» **WORK TO BE COMPLETED**:
From the first line of the data below, copy each line up to the one containing "Folding the sequences", and include that line too.

(STUDY MATERIAL)

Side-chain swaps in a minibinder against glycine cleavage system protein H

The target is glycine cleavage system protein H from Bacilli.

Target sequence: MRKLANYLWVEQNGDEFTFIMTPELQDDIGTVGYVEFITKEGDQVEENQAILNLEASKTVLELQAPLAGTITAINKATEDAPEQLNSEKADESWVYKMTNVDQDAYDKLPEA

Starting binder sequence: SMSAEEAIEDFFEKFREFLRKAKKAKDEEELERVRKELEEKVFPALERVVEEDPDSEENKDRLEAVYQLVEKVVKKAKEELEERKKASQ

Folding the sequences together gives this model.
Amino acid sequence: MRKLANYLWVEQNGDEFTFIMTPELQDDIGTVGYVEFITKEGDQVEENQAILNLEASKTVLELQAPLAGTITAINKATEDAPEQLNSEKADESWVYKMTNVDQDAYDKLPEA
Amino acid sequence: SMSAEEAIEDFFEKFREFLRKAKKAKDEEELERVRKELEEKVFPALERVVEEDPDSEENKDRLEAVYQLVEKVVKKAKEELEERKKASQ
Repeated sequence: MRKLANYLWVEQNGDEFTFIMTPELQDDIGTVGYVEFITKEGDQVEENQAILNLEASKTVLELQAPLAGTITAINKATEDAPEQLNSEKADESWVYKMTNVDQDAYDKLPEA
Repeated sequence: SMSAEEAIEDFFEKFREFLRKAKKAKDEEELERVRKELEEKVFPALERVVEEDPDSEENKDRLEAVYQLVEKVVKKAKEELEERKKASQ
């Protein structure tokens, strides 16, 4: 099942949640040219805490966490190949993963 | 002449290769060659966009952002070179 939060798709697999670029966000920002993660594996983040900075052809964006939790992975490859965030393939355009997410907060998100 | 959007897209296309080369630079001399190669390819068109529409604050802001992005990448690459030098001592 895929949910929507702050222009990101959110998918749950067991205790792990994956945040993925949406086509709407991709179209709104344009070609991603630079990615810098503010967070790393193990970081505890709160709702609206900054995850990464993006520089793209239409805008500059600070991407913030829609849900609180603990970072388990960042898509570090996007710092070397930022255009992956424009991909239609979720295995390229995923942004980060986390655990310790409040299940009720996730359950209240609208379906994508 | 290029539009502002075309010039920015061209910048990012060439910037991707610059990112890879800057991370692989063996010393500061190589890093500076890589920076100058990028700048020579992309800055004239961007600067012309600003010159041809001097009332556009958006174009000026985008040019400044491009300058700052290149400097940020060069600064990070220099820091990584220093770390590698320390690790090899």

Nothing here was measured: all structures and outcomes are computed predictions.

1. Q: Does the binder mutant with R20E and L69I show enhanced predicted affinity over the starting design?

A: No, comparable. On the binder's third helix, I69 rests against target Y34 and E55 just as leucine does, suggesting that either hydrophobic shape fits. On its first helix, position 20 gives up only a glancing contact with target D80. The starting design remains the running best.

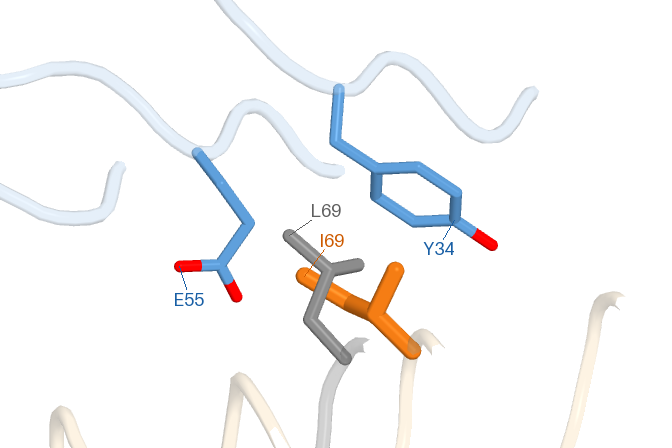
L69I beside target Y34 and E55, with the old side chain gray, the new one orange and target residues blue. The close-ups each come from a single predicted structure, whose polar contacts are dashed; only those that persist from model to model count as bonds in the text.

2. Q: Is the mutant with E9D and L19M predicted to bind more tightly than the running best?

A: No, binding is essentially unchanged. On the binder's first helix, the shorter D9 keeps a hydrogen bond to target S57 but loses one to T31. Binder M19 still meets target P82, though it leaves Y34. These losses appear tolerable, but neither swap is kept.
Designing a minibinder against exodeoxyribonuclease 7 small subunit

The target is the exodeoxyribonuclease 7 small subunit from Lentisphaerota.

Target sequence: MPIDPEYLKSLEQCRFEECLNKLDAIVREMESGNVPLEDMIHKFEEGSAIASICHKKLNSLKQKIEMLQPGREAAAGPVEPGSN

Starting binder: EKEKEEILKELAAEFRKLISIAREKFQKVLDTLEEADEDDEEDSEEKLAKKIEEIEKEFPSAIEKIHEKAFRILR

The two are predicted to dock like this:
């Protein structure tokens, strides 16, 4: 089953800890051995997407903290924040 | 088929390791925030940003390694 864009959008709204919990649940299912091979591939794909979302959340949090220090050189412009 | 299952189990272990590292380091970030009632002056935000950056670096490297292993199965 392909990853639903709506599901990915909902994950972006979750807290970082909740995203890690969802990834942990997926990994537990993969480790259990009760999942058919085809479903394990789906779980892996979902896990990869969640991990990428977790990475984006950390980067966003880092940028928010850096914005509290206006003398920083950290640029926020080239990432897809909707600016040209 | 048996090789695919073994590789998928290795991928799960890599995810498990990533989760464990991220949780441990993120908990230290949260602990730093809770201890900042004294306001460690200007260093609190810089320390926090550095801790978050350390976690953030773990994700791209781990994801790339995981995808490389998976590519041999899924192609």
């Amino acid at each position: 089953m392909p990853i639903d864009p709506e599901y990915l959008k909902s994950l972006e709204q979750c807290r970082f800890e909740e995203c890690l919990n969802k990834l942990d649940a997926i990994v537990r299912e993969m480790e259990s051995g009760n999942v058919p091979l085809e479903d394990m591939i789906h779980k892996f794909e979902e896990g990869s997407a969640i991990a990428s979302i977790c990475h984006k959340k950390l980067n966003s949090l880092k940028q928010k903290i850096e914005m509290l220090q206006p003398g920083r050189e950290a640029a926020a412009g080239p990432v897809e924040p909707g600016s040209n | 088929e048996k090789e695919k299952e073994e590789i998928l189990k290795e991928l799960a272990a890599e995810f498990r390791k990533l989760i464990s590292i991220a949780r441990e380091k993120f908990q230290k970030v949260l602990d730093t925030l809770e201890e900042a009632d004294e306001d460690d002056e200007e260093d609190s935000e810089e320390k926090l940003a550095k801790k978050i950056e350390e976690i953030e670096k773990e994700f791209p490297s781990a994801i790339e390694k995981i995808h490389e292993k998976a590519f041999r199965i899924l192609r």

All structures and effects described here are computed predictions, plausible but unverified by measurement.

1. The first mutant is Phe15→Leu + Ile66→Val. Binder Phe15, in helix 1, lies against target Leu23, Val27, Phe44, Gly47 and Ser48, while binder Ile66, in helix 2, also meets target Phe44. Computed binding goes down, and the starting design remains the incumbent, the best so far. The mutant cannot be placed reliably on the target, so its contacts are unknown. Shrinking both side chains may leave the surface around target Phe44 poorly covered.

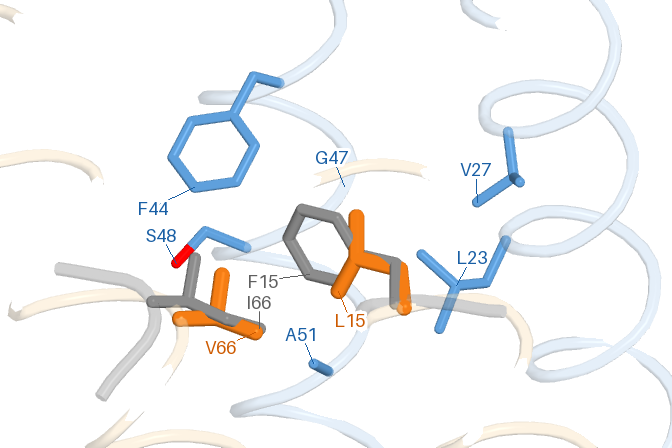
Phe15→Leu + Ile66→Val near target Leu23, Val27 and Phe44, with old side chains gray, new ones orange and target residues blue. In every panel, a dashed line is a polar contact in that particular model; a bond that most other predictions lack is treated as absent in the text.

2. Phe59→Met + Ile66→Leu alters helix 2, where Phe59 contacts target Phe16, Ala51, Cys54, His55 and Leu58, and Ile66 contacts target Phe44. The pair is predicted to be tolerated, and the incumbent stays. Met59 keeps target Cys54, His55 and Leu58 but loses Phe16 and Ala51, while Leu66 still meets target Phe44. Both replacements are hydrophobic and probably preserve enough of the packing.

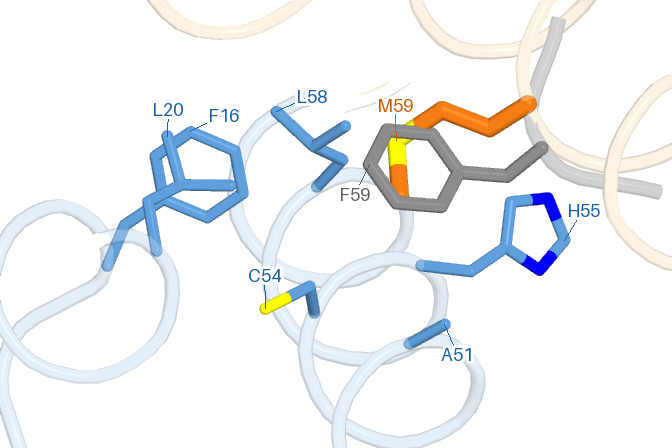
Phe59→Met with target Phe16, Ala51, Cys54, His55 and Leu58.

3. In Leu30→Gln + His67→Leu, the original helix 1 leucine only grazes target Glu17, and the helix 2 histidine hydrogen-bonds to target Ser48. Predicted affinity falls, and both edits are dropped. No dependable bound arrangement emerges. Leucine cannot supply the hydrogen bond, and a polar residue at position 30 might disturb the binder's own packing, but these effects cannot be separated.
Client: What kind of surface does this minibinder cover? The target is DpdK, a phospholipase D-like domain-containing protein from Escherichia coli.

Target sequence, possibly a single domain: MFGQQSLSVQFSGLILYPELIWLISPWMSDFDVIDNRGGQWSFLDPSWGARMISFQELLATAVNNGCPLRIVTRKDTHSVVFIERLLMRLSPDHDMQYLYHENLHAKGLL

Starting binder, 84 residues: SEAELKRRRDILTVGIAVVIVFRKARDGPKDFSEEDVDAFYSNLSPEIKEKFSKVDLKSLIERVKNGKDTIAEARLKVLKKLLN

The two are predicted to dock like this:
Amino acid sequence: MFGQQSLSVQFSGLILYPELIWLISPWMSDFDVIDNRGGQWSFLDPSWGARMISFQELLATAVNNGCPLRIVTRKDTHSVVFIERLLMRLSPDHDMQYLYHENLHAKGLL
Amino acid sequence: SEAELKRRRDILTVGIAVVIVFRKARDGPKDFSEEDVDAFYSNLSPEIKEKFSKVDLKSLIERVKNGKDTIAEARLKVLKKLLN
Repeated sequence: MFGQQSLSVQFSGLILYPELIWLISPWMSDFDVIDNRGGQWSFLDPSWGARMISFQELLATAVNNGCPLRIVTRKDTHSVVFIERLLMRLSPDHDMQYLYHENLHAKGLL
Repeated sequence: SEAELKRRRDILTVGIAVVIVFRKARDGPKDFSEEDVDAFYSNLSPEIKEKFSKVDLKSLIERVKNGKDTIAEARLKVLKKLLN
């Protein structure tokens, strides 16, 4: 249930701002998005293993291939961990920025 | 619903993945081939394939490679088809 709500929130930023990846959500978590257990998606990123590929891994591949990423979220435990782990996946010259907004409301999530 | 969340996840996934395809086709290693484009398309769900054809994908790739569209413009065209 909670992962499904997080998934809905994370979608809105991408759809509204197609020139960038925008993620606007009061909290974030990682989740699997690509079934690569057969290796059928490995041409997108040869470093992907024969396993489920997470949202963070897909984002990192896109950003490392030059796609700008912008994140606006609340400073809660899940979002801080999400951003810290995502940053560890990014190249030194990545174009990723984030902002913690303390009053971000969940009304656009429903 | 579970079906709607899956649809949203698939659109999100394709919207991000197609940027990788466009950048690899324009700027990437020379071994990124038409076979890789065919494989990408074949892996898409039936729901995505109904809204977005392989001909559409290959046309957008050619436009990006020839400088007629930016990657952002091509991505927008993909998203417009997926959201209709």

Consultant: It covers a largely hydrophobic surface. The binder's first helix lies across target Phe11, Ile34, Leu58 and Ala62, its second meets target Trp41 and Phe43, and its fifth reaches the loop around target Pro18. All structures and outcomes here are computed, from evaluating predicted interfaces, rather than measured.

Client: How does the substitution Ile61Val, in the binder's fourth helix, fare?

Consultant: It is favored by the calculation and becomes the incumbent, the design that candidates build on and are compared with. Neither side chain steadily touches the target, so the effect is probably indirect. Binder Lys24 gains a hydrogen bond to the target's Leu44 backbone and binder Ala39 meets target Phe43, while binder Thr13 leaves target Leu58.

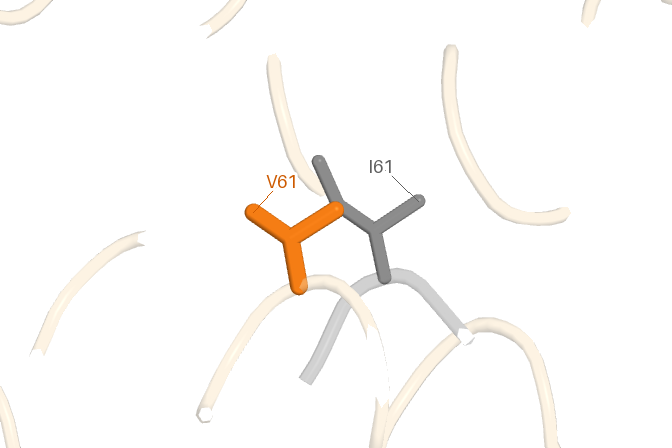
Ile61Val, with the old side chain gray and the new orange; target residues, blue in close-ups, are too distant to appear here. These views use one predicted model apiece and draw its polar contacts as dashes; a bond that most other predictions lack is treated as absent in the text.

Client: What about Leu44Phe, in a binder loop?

(End STUDY MATERIAL)

» **TASK SOLUTION**:
Side-chain swaps in a minibinder against glycine cleavage system protein H

The target is glycine cleavage system protein H from Bacilli.

Target sequence: MRKLANYLWVEQNGDEFTFIMTPELQDDIGTVGYVEFITKEGDQVEENQAILNLEASKTVLELQAPLAGTITAINKATEDAPEQLNSEKADESWVYKMTNVDQDAYDKLPEA

Starting binder sequence: SMSAEEAIEDFFEKFREFLRKAKKAKDEEELERVRKELEEKVFPALERVVEEDPDSEENKDRLEAVYQLVEKVVKKAKEELEERKKASQ

Folding the sequences together gives this model.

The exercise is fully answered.